Quantitative analyses of metastasis, vascular density, apoptosis, cell proliferation in mammary carcinomas. A. Multiplicity of lymph node metastasis was significantly decreased in the pesVEGFR-2 and pEndo groups (**P < 0.01 as compared to the pVec group; †P < 0.01 as compared to the pesVEGFR-2 group). B. Multiplicity of lung metastatic foci > 250 μm was significantly reduced in the pesVEGFR-2 and pEndo groups (**P < 0.01 as compared to the pVec group; †P < 0.01 as compared to the pesVEGFR-2 group). C. Quantitation of blood and lymphatic microvessels were conducted using CD34 and Lyve-1 immunohistochemistry. The number of CD34⁺/Lyve-1^- blood vessels was significantly decreased in the pEndo group, but not in the pesVEGFR-2 group, as compared to the pVec group. The number of CD34^-/Lyve-1⁺ lymphatic microvessels was significantly decreased in the pesVEGFR-2 and pEndo groups. D. The mammary tumors were immunohistochemically stained for another lymphatic endothelial marker podoplanin. The number of dilated lymphatic microvessels containing intraluminal tumor cells was significantly lower in pesVEGFR-2 and pEndo groups than those observed in the control pVec group. E. Apoptotic cell death, assessed by TUNEL assay, was significantly increased in the pEndo group. F. Cell proliferation, inferred by BrdU labeling indices, was significantly decreased in the pesVEGFR-2 and pEndo groups. *P < 0.05 and **P < 0.01 as compared to the values of the pVec group. Data presented are means ± SD values.

Figure 4

Immunofluorescence for blood and lymphatic vessels in mammary carcinomas. Double immunohistochemical staining with CD34 for blood microvessels (red) and Lyve-1 for lymphatic (green) microvessels and their merged images in mammary tumors. As can be seen in their merged image (C), some microvessels showed both expressions of CD34 (A) and Lyve-1 (B). Such microvessels having CD34⁺/Lyve-1⁺ characteristics were excluded from quantitation. The number of lymphatic microvessels was lower in the pesVEGFR-2 (G-I, merge in I) and pEndo (J-L, merge in L) groups than in the pVec group (D-F, merge in F). A-L, scale bar = 50 μm.

Figure 5

Dilated lymphatic vessels with cancer cell invasion, apoptosis, and cell proliferation in mammary carcinomas. Podoplanin-positive lymphatic microvessels of a tumor in a control mouse were often dilated and filled with tumor cells (A).

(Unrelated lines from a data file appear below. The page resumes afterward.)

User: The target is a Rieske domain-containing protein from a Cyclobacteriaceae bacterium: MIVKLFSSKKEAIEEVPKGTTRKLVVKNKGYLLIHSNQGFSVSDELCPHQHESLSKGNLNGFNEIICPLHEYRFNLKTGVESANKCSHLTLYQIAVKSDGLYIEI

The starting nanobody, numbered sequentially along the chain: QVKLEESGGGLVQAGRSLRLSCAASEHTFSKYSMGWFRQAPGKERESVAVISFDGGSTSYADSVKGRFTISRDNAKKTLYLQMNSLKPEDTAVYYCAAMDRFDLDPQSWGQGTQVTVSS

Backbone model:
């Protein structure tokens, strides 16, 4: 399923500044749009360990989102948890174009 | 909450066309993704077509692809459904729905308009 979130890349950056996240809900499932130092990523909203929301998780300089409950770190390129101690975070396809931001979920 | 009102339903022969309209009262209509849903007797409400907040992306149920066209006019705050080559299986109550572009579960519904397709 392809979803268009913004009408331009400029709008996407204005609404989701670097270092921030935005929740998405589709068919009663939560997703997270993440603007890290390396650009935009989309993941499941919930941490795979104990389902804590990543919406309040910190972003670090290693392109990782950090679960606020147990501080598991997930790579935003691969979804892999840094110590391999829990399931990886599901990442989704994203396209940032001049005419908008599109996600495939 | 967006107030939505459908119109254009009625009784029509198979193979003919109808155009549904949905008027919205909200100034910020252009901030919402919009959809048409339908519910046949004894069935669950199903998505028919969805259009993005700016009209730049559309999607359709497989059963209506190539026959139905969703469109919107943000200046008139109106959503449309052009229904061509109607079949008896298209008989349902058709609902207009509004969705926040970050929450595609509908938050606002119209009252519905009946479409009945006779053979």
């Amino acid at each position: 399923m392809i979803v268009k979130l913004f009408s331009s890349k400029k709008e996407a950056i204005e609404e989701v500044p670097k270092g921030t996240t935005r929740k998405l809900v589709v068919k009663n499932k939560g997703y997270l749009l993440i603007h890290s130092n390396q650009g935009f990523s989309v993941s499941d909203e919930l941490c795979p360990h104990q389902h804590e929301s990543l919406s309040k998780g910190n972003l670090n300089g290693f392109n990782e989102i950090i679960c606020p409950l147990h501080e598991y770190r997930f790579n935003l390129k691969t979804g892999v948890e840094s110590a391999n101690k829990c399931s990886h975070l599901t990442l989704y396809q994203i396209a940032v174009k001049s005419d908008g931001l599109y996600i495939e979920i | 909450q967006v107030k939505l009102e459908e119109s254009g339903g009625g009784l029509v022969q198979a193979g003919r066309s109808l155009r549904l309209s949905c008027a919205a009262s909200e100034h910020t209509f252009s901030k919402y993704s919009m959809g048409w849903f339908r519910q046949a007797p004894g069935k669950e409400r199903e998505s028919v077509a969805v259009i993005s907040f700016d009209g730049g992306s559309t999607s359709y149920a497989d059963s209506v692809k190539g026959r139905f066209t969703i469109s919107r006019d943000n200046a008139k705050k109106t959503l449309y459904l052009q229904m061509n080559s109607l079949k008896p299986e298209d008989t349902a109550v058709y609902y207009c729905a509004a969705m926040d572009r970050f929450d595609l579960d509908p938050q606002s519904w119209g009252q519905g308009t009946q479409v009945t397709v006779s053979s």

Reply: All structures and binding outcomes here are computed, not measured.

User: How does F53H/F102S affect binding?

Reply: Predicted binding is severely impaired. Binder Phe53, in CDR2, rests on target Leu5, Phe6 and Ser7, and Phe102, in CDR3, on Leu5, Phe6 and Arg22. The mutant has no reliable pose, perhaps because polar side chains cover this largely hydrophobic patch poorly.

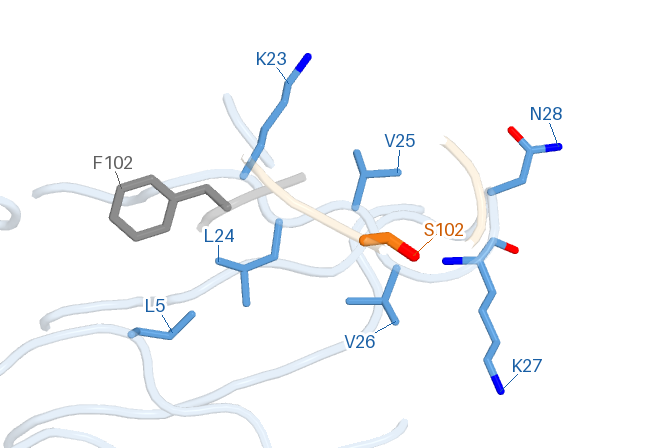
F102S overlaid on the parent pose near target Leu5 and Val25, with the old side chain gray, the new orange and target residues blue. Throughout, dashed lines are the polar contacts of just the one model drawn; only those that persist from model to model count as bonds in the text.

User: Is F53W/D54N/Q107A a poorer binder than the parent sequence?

The pesVEGFR-2 (B) and pEndo (C) groups showed a reduction in the numbers of dilated lymphatic microvessels containing intralumenal tumor cells (A-C, scale bar = 50 μm). Whereas some TUNEL-positive cells are seen in the tumor of a control mouse (D) and a mouse treated with pesVEGFR-2 (E), many more TUNEL-positive cells are observed in the tumor of a mouse treated with pEndo (F) (D-F, scale bar = 50 μm). Higher magnification in F showed many TUNEL-positive cells are observed in along with brownish necrotic vessels (G, arrows) (scale bar = 25 μm). Apoptosis of the tumor cells may be due to injury of the blood vessels (blockage of oxygen supply and nutrition to tumor cells). The number of BrdU-labeled cells tended to be lower in the pesVEGFR-2 (I) and pEndo (J) groups than in the pVec group (H) (H-J, scale bar = 50 μm). A-C, podoplanin immunohistochemistry; D-G, TUNEL stain; H-J, BrdU immunohistochemistry.